# [WORK ITEM]
In full and without change, retype the records.
****************************************
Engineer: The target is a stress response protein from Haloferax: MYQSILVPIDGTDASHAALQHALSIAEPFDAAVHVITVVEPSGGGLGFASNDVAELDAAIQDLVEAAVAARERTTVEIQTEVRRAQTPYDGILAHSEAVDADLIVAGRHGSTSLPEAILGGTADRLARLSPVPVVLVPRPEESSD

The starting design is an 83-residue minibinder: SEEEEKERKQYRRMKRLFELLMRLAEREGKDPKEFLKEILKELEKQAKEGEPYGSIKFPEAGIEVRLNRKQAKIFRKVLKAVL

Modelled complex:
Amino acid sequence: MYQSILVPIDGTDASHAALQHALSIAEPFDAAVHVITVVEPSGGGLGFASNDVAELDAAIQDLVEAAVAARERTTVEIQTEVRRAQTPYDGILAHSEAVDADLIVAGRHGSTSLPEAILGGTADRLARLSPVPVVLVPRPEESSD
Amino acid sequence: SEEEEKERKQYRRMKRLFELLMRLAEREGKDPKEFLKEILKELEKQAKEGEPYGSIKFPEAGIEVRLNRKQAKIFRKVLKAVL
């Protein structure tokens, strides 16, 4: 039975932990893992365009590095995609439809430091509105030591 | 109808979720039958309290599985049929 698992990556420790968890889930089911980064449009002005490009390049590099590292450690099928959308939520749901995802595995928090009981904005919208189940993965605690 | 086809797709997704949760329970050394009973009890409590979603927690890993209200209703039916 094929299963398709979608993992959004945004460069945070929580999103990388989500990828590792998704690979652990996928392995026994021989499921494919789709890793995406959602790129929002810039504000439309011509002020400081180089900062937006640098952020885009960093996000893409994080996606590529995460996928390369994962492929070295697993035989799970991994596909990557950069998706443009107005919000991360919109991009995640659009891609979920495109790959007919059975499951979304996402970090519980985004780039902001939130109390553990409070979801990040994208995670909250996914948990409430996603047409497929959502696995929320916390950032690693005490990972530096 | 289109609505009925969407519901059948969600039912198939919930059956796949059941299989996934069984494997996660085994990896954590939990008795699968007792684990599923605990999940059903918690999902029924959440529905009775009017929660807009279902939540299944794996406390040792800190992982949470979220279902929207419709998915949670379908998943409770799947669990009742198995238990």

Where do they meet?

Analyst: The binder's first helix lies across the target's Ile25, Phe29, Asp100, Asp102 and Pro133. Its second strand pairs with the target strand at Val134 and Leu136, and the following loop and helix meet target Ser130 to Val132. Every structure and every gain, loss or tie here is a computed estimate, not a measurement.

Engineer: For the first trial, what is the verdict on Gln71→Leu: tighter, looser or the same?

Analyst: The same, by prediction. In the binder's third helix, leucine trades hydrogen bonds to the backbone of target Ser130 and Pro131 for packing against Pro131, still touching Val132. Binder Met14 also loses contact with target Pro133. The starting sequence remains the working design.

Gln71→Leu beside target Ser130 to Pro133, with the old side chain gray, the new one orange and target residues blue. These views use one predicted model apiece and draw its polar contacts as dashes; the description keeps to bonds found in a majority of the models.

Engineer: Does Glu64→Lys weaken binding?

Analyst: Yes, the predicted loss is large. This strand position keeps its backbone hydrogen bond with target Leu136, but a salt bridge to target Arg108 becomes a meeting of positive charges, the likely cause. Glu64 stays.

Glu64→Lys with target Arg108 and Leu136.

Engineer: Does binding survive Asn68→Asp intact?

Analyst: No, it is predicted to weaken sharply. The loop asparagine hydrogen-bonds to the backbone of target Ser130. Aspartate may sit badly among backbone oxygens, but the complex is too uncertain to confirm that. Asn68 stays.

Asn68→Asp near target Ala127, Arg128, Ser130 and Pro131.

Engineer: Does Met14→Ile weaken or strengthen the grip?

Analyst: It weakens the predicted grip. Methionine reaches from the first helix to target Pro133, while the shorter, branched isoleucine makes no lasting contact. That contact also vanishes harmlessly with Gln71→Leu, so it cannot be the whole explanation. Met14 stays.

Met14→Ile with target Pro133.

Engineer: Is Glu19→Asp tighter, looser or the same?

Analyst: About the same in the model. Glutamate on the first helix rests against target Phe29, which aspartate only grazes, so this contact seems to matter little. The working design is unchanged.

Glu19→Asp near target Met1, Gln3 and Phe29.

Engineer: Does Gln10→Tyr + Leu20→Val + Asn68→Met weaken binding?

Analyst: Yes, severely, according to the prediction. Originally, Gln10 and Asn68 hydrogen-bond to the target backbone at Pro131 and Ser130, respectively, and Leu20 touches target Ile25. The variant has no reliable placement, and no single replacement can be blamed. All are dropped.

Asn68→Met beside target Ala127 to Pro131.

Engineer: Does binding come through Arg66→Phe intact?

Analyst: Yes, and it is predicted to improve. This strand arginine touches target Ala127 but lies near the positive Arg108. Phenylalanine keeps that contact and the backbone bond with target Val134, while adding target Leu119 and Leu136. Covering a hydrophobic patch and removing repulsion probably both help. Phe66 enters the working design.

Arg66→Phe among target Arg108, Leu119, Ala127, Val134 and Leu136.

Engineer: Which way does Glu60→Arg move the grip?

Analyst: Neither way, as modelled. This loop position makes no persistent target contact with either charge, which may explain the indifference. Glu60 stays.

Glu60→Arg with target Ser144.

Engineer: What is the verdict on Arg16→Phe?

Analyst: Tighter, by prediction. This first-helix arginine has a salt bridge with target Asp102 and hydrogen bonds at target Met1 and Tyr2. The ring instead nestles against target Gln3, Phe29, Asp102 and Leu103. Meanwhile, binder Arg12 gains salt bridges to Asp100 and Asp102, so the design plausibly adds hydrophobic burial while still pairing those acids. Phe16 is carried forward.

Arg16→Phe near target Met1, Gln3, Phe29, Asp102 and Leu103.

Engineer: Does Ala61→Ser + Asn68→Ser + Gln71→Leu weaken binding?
****************************************
# [RESPONSE AREA]
Engineer: The target is a stress response protein from Haloferax: MYQSILVPIDGTDASHAALQHALSIAEPFDAAVHVITVVEPSGGGLGFASNDVAELDAAIQDLVEAAVAARERTTVEIQTEVRRAQTPYDGILAHSEAVDADLIVAGRHGSTSLPEAILGGTADRLARLSPVPVVLVPRPEESSD

The starting design is an 83-residue minibinder: SEEEEKERKQYRRMKRLFELLMRLAEREGKDPKEFLKEILKELEKQAKEGEPYGSIKFPEAGIEVRLNRKQAKIFRKVLKAVL

Modelled complex:
Amino acid sequence: MYQSILVPIDGTDASHAALQHALSIAEPFDAAVHVITVVEPSGGGLGFASNDVAELDAAIQDLVEAAVAARERTTVEIQTEVRRAQTPYDGILAHSEAVDADLIVAGRHGSTSLPEAILGGTADRLARLSPVPVVLVPRPEESSD
Amino acid sequence: SEEEEKERKQYRRMKRLFELLMRLAEREGKDPKEFLKEILKELEKQAKEGEPYGSIKFPEAGIEVRLNRKQAKIFRKVLKAVL
């Protein structure tokens, strides 16, 4: 039975932990893992365009590095995609439809430091509105030591 | 109808979720039958309290599985049929 698992990556420790968890889930089911980064449009002005490009390049590099590292450690099928959308939520749901995802595995928090009981904005919208189940993965605690 | 086809797709997704949760329970050394009973009890409590979603927690890993209200209703039916 094929299963398709979608993992959004945004460069945070929580999103990388989500990828590792998704690979652990996928392995026994021989499921494919789709890793995406959602790129929002810039504000439309011509002020400081180089900062937006640098952020885009960093996000893409994080996606590529995460996928390369994962492929070295697993035989799970991994596909990557950069998706443009107005919000991360919109991009995640659009891609979920495109790959007919059975499951979304996402970090519980985004780039902001939130109390553990409070979801990040994208995670909250996914948990409430996603047409497929959502696995929320916390950032690693005490990972530096 | 289109609505009925969407519901059948969600039912198939919930059956796949059941299989996934069984494997996660085994990896954590939990008795699968007792684990599923605990999940059903918690999902029924959440529905009775009017929660807009279902939540299944794996406390040792800190992982949470979220279902929207419709998915949670379908998943409770799947669990009742198995238990």

Where do they meet?

Analyst: The binder's first helix lies across the target's Ile25, Phe29, Asp100, Asp102 and Pro133. Its second strand pairs with the target strand at Val134 and Leu136, and the following loop and helix meet target Ser130 to Val132. Every structure and every gain, loss or tie here is a computed estimate, not a measurement.

Engineer: For the first trial, what is the verdict on Gln71→Leu: tighter, looser or the same?

Analyst: The same, by prediction. In the binder's third helix, leucine trades hydrogen bonds to the backbone of target Ser130 and Pro131 for packing against Pro131, still touching Val132. Binder Met14 also loses contact with target Pro133. The starting sequence remains the working design.

Gln71→Leu beside target Ser130 to Pro133, with the old side chain gray, the new one orange and target residues blue. These views use one predicted model apiece and draw its polar contacts as dashes; the description keeps to bonds found in a majority of the models.

Engineer: Does Glu64→Lys weaken binding?

Analyst: Yes, the predicted loss is large. This strand position keeps its backbone hydrogen bond with target Leu136, but a salt bridge to target Arg108 becomes a meeting of positive charges, the likely cause. Glu64 stays.

Glu64→Lys with target Arg108 and Leu136.

Engineer: Does binding survive Asn68→Asp intact?

Analyst: No, it is predicted to weaken sharply. The loop asparagine hydrogen-bonds to the backbone of target Ser130. Aspartate may sit badly among backbone oxygens, but the complex is too uncertain to confirm that. Asn68 stays.

Asn68→Asp near target Ala127, Arg128, Ser130 and Pro131.

Engineer: Does Met14→Ile weaken or strengthen the grip?

Analyst: It weakens the predicted grip. Methionine reaches from the first helix to target Pro133, while the shorter, branched isoleucine makes no lasting contact. That contact also vanishes harmlessly with Gln71→Leu, so it cannot be the whole explanation. Met14 stays.

Met14→Ile with target Pro133.

Engineer: Is Glu19→Asp tighter, looser or the same?

Analyst: About the same in the model. Glutamate on the first helix rests against target Phe29, which aspartate only grazes, so this contact seems to matter little. The working design is unchanged.

Glu19→Asp near target Met1, Gln3 and Phe29.

Engineer: Does Gln10→Tyr + Leu20→Val + Asn68→Met weaken binding?

Analyst: Yes, severely, according to the prediction. Originally, Gln10 and Asn68 hydrogen-bond to the target backbone at Pro131 and Ser130, respectively, and Leu20 touches target Ile25. The variant has no reliable placement, and no single replacement can be blamed. All are dropped.

Asn68→Met beside target Ala127 to Pro131.

Engineer: Does binding come through Arg66→Phe intact?

Analyst: Yes, and it is predicted to improve. This strand arginine touches target Ala127 but lies near the positive Arg108. Phenylalanine keeps that contact and the backbone bond with target Val134, while adding target Leu119 and Leu136. Covering a hydrophobic patch and removing repulsion probably both help. Phe66 enters the working design.

Arg66→Phe among target Arg108, Leu119, Ala127, Val134 and Leu136.

Engineer: Which way does Glu60→Arg move the grip?

Analyst: Neither way, as modelled. This loop position makes no persistent target contact with either charge, which may explain the indifference. Glu60 stays.

Glu60→Arg with target Ser144.

Engineer: What is the verdict on Arg16→Phe?

Analyst: Tighter, by prediction. This first-helix arginine has a salt bridge with target Asp102 and hydrogen bonds at target Met1 and Tyr2. The ring instead nestles against target Gln3, Phe29, Asp102 and Leu103. Meanwhile, binder Arg12 gains salt bridges to Asp100 and Asp102, so the design plausibly adds hydrophobic burial while still pairing those acids. Phe16 is carried forward.

Arg16→Phe near target Met1, Gln3, Phe29, Asp102 and Leu103.

Engineer: Does Ala61→Ser + Asn68→Ser + Gln71→Leu weaken binding?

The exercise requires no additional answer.